Thomas Shey
Legend
I actually preferred Greg Porter's original TimeLords (not to be confused with EABA TImeLords) and SpaceTime to EABA (1e or 2e). IMHO, SpaceTime had the best damage modelling of any game I have seen. Sadly, he doesn't make those editions available in PDF. The above two system even predate his CORPS system (the predecessor to EABA). Only the EABA based Timelords is available as a PDF now.
I used to be too, until I did more research over time and concluded that death spiral damage systems are actually a poor representation of reality. In practice, impairment during a given combat exchange is really rare for a number of reasons, and that damage system was pretty thoroughly wrapped around that. The vast majority of combat effects can be summarized as you shock out (either mentally or physically), you bleed out (either within or outside of the combat time frame), or nothing particularly short term meaningful. A very small number of injuries are sufficiently coarse that they either kill you outright or prevent you from doing certain things, but the vast majority of the rest get (temporarily) papered over by adrenaline (or are lost in the impairment the adrenaline surge itself has caused when it started.
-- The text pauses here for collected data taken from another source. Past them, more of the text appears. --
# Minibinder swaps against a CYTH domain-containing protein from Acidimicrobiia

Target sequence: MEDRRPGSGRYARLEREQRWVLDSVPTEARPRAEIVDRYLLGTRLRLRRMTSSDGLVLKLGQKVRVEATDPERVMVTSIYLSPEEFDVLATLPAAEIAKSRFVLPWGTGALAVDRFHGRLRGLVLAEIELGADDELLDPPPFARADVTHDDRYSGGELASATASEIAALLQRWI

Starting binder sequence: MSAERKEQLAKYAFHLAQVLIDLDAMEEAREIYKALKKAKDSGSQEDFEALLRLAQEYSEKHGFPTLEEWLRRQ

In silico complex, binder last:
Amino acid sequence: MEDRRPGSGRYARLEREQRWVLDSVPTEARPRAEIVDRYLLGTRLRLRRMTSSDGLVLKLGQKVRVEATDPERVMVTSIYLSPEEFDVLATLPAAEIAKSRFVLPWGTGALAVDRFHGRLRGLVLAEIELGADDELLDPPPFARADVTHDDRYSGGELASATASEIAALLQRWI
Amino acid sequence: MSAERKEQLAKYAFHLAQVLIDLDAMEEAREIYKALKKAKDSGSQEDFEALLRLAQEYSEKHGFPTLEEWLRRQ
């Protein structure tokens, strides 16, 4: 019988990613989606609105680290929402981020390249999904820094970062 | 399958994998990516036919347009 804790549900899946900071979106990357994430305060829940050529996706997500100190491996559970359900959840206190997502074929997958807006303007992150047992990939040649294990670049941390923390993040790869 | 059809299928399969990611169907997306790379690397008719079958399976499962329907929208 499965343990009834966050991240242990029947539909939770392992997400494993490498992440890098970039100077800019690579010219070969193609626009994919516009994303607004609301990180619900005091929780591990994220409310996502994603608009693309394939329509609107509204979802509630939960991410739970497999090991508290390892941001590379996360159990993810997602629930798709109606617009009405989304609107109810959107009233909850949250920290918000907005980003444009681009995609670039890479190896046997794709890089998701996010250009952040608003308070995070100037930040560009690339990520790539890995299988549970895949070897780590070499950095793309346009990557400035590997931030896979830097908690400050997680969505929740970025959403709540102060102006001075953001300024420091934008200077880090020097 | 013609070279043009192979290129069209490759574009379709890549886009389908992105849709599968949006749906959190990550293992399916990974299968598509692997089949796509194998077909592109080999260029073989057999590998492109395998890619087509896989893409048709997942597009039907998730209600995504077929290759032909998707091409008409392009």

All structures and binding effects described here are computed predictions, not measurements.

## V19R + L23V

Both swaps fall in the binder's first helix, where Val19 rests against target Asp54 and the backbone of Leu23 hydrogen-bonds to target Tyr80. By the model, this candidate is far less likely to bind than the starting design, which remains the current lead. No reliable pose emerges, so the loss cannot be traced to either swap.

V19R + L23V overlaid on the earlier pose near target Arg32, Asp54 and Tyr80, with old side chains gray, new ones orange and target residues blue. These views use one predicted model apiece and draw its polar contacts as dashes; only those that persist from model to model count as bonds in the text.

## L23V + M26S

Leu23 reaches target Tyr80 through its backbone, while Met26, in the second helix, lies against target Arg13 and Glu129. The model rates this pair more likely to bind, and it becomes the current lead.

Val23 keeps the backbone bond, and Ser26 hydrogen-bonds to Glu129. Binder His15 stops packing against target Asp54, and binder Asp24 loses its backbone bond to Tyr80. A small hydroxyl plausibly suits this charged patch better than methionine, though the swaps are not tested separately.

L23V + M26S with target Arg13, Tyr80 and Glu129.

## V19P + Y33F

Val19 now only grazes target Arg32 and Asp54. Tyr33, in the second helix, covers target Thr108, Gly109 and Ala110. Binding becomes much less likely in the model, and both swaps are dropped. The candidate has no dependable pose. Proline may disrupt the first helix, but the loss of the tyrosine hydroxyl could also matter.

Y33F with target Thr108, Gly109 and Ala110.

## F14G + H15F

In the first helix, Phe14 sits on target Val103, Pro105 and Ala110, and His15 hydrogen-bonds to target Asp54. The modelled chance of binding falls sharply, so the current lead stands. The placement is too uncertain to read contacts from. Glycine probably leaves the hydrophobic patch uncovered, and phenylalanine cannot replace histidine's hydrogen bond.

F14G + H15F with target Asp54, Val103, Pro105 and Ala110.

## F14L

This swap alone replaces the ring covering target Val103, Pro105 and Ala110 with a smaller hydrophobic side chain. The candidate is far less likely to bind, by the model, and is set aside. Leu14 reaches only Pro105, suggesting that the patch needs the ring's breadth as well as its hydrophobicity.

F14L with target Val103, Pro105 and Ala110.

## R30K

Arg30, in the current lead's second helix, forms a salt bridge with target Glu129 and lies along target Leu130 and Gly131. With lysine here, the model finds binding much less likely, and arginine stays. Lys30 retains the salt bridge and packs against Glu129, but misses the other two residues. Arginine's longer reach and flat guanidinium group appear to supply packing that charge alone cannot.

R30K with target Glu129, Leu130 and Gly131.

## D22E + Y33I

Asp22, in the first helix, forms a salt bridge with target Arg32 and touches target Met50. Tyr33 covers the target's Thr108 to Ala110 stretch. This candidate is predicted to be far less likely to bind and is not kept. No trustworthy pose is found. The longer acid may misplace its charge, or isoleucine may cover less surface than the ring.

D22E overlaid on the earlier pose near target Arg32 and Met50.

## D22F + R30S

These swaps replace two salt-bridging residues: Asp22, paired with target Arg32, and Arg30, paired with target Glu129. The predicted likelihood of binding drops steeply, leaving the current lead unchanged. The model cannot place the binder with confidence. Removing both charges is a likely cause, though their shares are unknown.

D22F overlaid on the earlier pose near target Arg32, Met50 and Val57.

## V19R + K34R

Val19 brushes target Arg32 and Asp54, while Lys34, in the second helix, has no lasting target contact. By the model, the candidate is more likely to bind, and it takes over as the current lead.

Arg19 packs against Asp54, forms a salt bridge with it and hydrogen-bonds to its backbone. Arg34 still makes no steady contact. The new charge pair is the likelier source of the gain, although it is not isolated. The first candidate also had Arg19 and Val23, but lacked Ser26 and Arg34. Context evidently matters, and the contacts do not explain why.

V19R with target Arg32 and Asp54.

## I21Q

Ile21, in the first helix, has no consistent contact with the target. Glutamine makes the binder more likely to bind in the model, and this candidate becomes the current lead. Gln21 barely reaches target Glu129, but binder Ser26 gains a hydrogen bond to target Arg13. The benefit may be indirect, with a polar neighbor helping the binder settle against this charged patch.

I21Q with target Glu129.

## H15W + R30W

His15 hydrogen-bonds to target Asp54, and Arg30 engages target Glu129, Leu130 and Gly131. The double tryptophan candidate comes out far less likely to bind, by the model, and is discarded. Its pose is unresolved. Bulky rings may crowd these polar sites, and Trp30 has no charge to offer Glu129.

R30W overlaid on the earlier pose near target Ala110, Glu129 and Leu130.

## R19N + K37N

Or both).
Part of the reason I got into martial arts when I was younger and took fencing in college, was I wanted to know the answer to the age old TTRPG'er (and HEMA/SCA) question "who would win in a fight, a Samurai or a 17th century european fencer" (short answer, much to the chagrin of Samurai/Kendo/Bokken/Iaido fans is; don't underestimate a fencer either with a rapier or a sabre)? As for the concern that "reality" is just something players agree upon, that's only a workable compromise when no one in the group knows otherwise. Imagine for example, a GM rules that while adventuring underwater, you can use a bluetooth earphones to communicate with your scuba diving buddies. Except...you cant, because the water will block the signal. If no one in the group realizes that fact, fine, move along. But what if a player knows that's impossible and challenges the GM's ruling? I actually have deep concerns about "reality as a consensus".
Yeah, I've commented that even when a set of rules are wrong, they at least give people playing a consistent set of expectations that on-the-fly ruling really can't unless everyone's understanding of the situation is the same.